В марте 1944-го у ворот нашего дома остановилась военная машина, из которой вышли два солдата в защитных пилотках и офицер в мундире, в красных петлицах с пятиугольными звёздочками - его форма чуточку была похожей на одежду красного командира. Детвора сразу же окружила их. Между собой они разговаривали на знакомом мне языке, и офицер, узнав от меня, что моя бабушка разговаривает по-чешски, зашёл в нашу квартиру, но быстро вышел, сел в машину, и они уехали. Потом бабуся рассказала, что это был словацкий офицер, который спрашивал, как найти партизан. Офицер пытался установить связь с одесскими партизанами, но бабушка ничего не знала об их существовании, хотя и сказала, как им проехать в Усатово. После окончания войны мы узнали, что это была разведка словацкого запасного полка, находившегося в Одессе в составе оккупационных войск.
В марте началась эвакуация из Одессы граждан немецкой и болгарской национальностей. На эвакуационные пункты бросились не только немцы и болгары, но и коренные одесситы, которые сотрудничали с немецко-румынской властью, имели свои магазины, рестораны, кафе и парикмахерские, а также лица с явно криминальным прошлым. Они увозили с собой невероятное количество багажа с награбленным добром, а также музейные экспонаты - картины, фарфор, ковры, музыкальные инструменты.

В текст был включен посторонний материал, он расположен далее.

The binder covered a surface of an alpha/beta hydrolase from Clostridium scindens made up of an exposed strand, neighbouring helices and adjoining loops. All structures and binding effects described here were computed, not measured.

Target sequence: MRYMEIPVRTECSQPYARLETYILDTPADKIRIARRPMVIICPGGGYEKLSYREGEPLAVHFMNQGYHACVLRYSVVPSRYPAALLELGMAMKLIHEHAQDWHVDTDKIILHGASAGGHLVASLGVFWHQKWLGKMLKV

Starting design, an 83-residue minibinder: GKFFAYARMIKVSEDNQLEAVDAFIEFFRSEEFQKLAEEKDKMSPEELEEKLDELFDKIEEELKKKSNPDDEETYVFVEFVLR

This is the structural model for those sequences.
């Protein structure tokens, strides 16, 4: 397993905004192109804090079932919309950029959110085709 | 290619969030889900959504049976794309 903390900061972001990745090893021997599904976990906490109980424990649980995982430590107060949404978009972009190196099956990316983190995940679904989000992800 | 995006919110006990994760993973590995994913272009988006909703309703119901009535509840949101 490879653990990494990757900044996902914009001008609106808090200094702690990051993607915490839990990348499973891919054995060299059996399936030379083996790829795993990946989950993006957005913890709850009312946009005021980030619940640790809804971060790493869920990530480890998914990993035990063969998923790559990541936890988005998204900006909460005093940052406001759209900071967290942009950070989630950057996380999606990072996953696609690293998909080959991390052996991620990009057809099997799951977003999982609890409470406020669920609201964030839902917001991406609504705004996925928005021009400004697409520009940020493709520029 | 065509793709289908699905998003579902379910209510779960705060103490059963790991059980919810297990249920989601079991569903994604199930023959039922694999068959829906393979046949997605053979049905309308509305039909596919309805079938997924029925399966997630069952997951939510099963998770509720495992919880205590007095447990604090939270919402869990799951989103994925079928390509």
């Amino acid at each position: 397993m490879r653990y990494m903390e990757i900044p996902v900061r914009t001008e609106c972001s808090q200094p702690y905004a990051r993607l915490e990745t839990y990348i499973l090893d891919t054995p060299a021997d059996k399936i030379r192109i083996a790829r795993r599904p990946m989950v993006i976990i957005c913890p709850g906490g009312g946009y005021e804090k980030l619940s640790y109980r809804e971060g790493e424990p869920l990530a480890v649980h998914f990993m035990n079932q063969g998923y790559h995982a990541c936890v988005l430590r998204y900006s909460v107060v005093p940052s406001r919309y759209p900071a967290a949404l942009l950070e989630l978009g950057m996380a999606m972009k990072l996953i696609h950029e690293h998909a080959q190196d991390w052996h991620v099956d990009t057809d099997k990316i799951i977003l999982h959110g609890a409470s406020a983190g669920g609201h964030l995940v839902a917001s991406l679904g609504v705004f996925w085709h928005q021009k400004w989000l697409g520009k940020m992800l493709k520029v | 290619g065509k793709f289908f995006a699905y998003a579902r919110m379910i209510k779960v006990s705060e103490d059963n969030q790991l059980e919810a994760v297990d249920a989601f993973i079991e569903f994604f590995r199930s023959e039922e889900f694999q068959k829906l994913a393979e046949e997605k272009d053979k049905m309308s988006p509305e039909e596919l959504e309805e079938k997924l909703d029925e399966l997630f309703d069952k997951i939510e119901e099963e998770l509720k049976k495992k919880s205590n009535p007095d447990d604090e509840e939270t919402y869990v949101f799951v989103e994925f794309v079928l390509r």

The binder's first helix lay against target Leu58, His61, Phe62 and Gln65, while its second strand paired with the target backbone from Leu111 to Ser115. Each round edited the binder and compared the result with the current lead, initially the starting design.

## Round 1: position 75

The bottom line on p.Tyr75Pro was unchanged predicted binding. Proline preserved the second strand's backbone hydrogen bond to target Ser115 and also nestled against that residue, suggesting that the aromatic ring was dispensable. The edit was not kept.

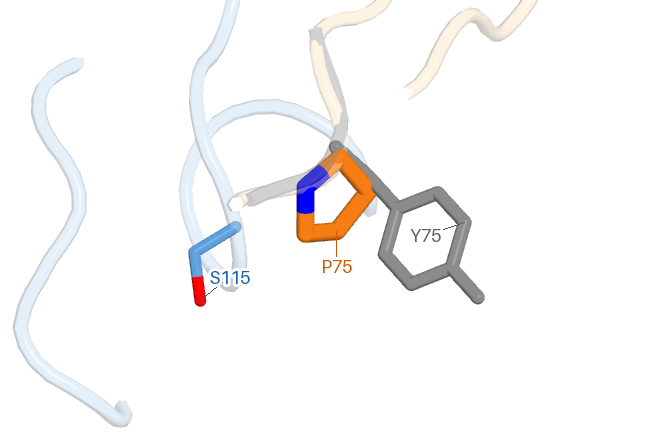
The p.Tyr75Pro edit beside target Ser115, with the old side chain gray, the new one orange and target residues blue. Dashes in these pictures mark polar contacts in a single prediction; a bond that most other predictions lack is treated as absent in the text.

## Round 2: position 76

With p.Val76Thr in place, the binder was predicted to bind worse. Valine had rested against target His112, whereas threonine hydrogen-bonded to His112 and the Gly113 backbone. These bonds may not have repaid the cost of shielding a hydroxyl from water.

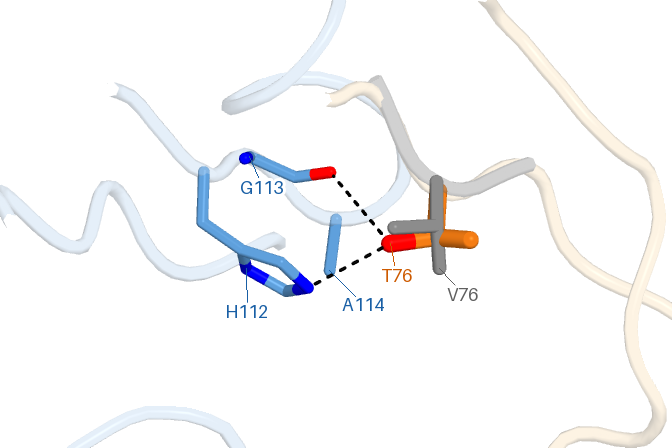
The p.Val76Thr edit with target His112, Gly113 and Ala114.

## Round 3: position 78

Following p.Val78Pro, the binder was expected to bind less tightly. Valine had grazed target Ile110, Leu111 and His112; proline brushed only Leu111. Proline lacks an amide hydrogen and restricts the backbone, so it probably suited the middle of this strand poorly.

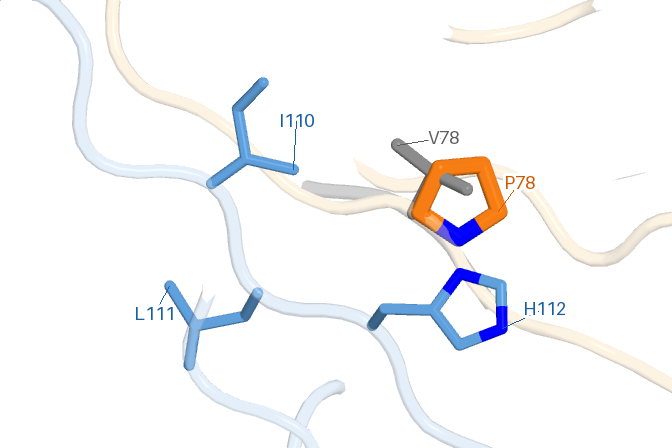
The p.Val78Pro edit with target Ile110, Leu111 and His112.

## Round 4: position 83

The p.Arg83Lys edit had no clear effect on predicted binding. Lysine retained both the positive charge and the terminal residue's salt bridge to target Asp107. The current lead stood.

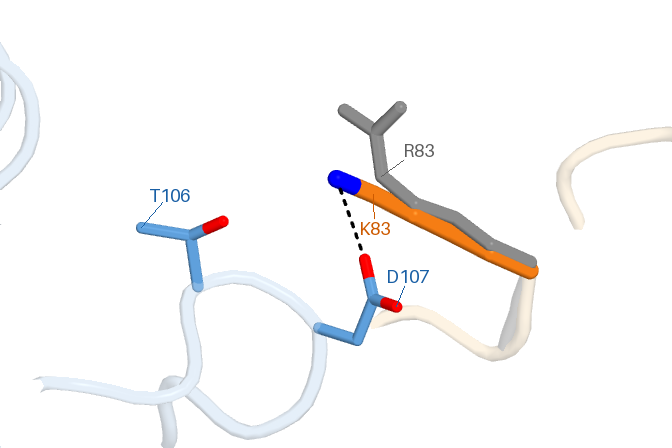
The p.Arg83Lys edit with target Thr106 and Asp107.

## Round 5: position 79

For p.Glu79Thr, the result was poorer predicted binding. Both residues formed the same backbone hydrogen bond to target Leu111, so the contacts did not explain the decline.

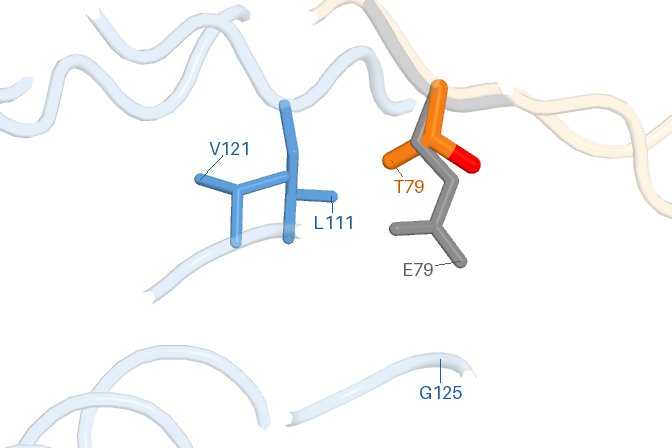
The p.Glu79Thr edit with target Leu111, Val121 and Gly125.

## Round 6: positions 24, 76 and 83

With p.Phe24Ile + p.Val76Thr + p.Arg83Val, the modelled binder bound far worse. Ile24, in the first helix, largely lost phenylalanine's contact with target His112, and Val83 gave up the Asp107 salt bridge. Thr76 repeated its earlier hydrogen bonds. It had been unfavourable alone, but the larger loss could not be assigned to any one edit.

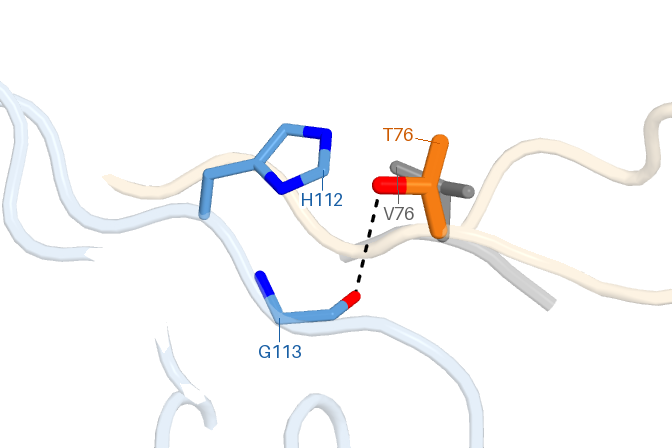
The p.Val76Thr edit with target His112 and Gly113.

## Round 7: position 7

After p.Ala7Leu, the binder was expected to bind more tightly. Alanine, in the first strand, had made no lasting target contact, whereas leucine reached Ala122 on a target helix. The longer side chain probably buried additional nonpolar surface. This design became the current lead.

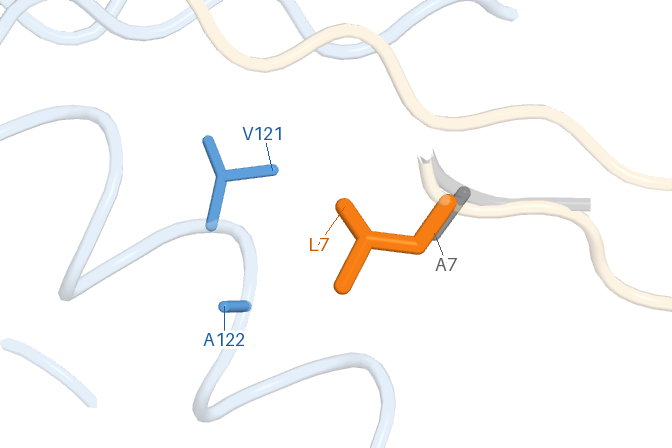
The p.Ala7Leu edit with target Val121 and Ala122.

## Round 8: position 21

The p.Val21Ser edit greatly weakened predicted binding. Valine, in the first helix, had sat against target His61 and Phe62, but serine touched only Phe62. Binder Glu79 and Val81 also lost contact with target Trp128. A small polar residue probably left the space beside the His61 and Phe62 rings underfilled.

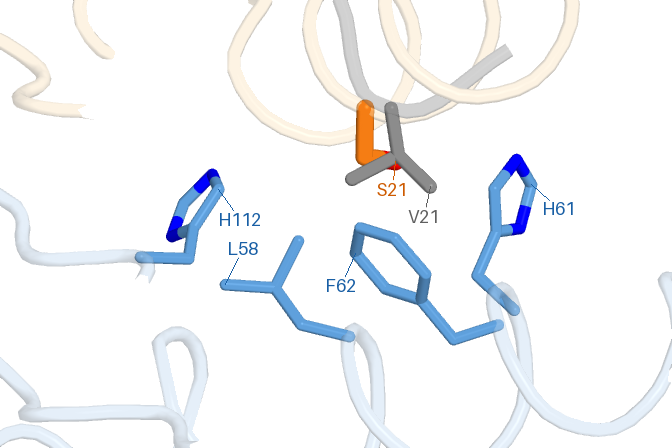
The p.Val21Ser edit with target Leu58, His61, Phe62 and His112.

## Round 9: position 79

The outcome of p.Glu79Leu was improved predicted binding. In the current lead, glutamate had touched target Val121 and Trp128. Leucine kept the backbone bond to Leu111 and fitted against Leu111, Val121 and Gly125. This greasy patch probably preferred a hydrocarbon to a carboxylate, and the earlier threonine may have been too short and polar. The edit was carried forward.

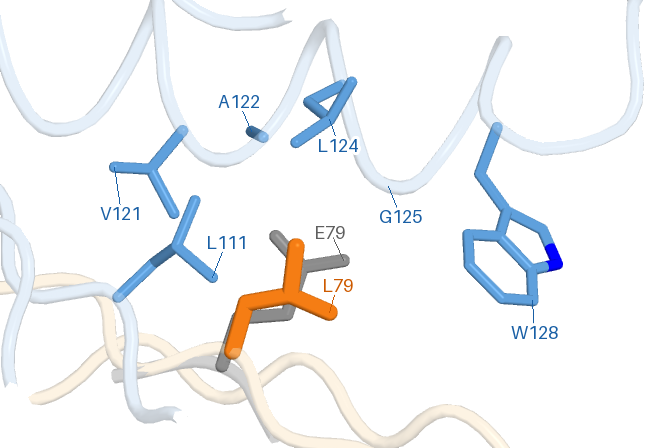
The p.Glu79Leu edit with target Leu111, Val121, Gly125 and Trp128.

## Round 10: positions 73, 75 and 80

Румынские пограничники получали от беженцев взятки в несколько тысяч марок или просто отнимали награбленное добро.
Жители Пересыпи начали скупать в открытых ещё магазинах и рынках продукты, цены на которые резко подскочили вверх. Килограмм сала стоил 100 марок, литр молока - 300 марок, пуд картошки - 150 марок. К середине марта из-за отсутствия продуктов были закрыты все лавочки, а на базарчике снова происходил обмен вещей на продукты.
Люди боялись, что немцы будут оборонять Одессу. Но, к счастью, слухи не оправдались. С 1 апреля немцы начали на улицах рвать провода воздушной связи и взрывать колодцы подземной телефонной связи. На "той стороне" немцы рвали рельсы, минировали и поджигали складские помещения, но жилые дома пока не трогали. Мы взбирались на крышу, чтобы посмотреть, в каких местах горит Одесса. Многие женщины переживали, не горит ли театр оперы и балета. На улицу выходить нельзя было, все боялись, что будут уличные бои. Верующие женщины собирались у Андронники Башкович и молили Бога о спасении.
Хорошо помню 6-е апреля 1944 года, когда отступали фашисты. Они шли гуськом, прижимаясь к стенам домов, и вдруг начали бить прикладами по нашим окнам, выходившим на улицу. Бабуся прижимала меня к себе и шептала: "Не надо бояться. Это скоро закончится".
Однако отступающие немецкие войска начали вымещать злобу на мирном населении. Мужчины призывного возраста и крепкие девушки и женщины подлежали отправке на принудительные работы в Германию. Но планы оккупантов были нарушены стремительным наступлением Красной Армии.